Fishbone forces enumeration before convergence. The single biggest cause of weak 5 Whys is jumping to a chain without enumerating alternatives. The fishbone, run as a structured team session with the operator present, takes 30 minutes for a routine deviation and prevents the single-thread trap. The output is a fishbone + a set of 5 Whys chains (one per active branch) + a converged root-cause statement.
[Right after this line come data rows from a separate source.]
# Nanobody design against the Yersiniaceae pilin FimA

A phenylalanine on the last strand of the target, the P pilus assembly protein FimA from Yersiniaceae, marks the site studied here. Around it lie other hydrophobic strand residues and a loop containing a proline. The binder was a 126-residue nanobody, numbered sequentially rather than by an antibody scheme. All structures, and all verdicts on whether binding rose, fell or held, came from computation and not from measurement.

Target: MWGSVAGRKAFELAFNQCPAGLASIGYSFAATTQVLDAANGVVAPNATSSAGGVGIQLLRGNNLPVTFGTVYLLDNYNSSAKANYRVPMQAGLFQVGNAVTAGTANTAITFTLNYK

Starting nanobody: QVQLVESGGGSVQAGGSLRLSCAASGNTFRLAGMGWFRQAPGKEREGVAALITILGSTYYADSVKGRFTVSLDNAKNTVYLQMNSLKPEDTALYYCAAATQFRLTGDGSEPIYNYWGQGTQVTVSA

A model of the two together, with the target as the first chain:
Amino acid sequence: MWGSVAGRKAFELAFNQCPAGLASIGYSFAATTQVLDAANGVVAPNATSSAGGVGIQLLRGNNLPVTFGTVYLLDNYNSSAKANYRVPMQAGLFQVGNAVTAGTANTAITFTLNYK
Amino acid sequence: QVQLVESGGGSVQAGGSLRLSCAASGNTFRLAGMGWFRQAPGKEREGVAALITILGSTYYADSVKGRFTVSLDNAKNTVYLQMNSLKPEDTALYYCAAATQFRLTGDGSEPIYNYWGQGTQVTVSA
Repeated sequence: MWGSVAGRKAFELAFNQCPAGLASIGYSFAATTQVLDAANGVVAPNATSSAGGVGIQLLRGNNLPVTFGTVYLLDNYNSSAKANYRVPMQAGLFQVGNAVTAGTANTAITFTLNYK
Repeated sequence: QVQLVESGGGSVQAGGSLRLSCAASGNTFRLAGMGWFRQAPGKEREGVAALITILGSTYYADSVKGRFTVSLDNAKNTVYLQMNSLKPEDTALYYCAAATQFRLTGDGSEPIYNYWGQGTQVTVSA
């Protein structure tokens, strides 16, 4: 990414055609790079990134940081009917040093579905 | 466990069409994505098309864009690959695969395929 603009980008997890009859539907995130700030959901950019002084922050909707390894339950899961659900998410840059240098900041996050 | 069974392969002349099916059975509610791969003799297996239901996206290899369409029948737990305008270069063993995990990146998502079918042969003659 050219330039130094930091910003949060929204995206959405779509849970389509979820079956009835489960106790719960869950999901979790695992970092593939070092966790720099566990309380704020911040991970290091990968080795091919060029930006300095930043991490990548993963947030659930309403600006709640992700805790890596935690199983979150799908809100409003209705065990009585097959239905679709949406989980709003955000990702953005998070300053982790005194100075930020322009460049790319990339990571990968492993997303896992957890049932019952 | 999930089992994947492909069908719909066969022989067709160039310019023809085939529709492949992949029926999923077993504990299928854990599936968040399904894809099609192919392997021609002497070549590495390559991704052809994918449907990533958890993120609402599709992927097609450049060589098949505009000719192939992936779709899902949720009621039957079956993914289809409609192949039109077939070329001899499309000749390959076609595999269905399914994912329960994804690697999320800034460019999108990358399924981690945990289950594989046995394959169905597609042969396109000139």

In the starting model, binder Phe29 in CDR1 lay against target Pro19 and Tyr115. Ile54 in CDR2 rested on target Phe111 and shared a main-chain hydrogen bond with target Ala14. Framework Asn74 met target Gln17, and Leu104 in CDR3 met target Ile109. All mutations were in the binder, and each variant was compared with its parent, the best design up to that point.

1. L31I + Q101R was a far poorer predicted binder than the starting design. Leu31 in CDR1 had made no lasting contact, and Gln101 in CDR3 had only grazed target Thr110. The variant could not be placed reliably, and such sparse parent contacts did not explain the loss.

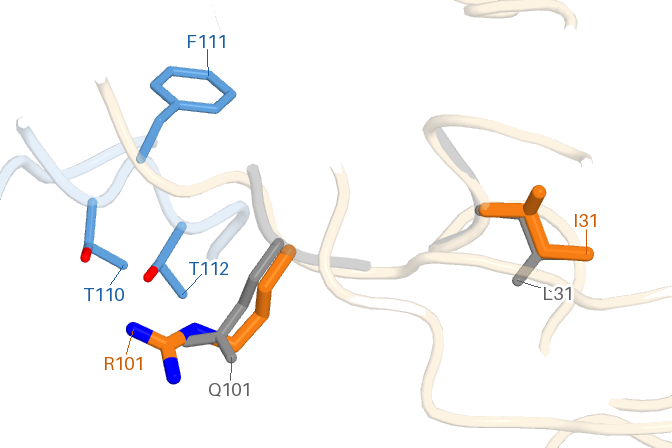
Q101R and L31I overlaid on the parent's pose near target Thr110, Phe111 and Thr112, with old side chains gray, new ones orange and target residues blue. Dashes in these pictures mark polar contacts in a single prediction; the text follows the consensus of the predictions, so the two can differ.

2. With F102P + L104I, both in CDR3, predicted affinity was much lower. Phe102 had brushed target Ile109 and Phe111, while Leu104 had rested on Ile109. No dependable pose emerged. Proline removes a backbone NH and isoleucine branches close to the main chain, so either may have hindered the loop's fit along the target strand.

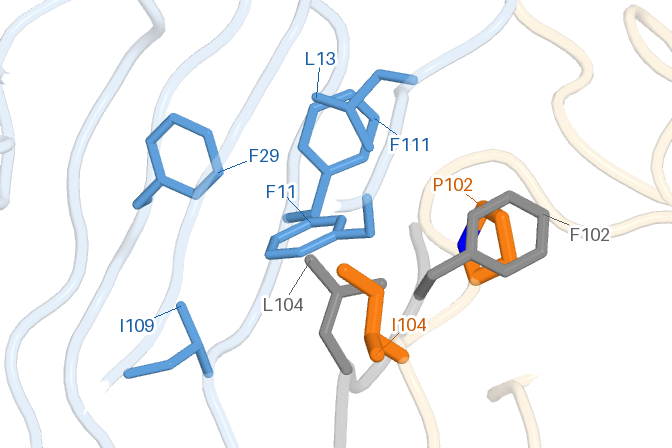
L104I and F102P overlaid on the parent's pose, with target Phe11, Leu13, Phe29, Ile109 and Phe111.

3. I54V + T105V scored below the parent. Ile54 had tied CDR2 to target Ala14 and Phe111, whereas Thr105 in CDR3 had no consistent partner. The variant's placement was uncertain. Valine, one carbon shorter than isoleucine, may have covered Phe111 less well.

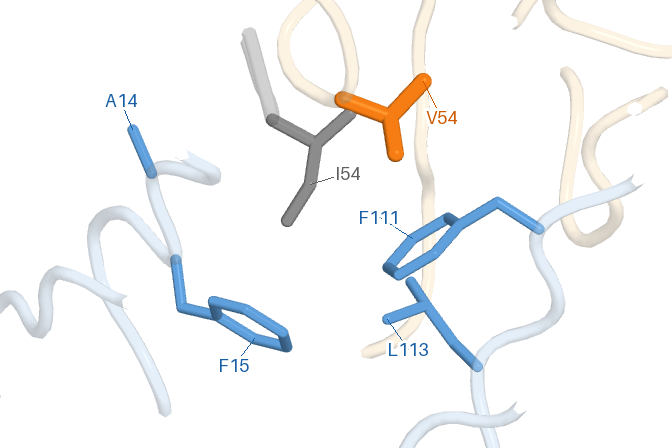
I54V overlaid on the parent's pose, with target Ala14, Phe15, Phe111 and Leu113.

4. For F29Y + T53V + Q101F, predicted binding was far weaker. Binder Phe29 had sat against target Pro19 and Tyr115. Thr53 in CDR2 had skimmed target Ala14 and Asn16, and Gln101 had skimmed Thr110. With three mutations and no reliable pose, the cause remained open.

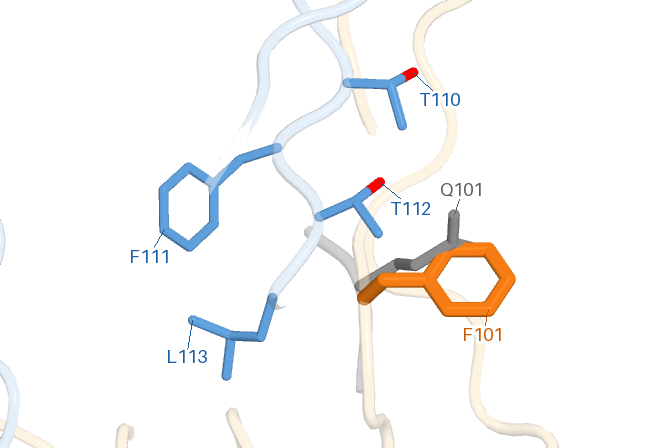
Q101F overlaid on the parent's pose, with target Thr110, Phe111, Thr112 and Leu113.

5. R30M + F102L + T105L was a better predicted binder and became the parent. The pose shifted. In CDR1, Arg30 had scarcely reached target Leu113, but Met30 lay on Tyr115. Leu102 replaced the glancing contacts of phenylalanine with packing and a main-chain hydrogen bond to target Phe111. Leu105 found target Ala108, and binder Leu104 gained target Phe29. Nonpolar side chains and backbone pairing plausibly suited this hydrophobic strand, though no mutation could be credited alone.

• Problem statement (quantified)
• Investigation team (names, roles, including the operator on shift)
• Evidence pulled (audit trail / batch record / equipment log / training record / change-control history / prior CAPAs)
• Technique used (5 Whys, fishbone, FMEA, FTA, Apollo, etc.) and why that technique was chosen
• Fishbone (if applicable) with categories enumerated and active branches identified
• 5 Whys tree per active branch — each node with the answer, the evidence reference and the validator
• Convergence to root cause(s)
• Cross-check method (peer review, second technique, independent reviewer)
• Corrective action (immediate cause)
• Preventive action (systemic cause), scope assessment to other products / lines / sites
• Effectiveness verification plan — observable, measurable, time-bound
• Signature, date, audit trail
• Linkage to the CAPA record (CAPA number, status, owner, due date)

• Investigation cycle time (problem detection → root cause approved)
• % of investigations using a structured technique (5 Whys / fishbone / FTA / FMEA / Apollo) vs free-text
• % of root causes attributing to 'operator error' alone (target: low — high signals stopping-too-early bias)
• % of investigations with operator on the team
• % of investigations with multi-branch fishbone vs single-thread
• Repeat-after-CAPA rate (closed CAPAs that re-open within 12 / 24 months on the same product / process)
• Effectiveness verification closure rate within plan
• Preventive-action scope-assessment completeness (% of CAPAs where scope was extended to other products / lines)
• External finding rate citing inadequate root-cause analysis (483 / Notified Body finding / MDSAP grade)

V5 Ultimate models the 5 Whys as a branching tree inside the investigation record — every node has an answer field, an evidence-reference field (pulling directly from the audit trail, batch record, equipment log, training record, prior CAPAs or change-control history), a validator field and an actionability flag. Branching is first-class — fishbone categories drive the tree structure, multiple active branches converge to one or more root causes, and the tree is rendered visually for the investigator and the reviewer.

The fishbone is a structured workspace before the 5 Whys opens — categories (configurable per industry) enumerate candidate contributing factors with the operator present; only active factors propagate into the 5 Whys tree. The system surfaces prior CAPAs on the same product / process / equipment / supplier with one click — preventing the 'no prior history' assumption that drives repeat findings.

Operator-on-team is enforced — investigations cannot be approved without at least one operator signature alongside the QA reviewer. Stop-at-operator-error is flagged for review — when the chain converges on 'operator did not follow the procedure', the system requires either evidence that the procedure was followable, present, current and trained, or an explicit next-why exploring why it was not. The corrective + preventive actions and the effectiveness-verification plan are required fields with the scope assessment to other products / lines / sites called out separately. Once approved, the investigation is locked with audit trail; any amendment requires a controlled change with two-person e-signature per 21 CFR 11.200.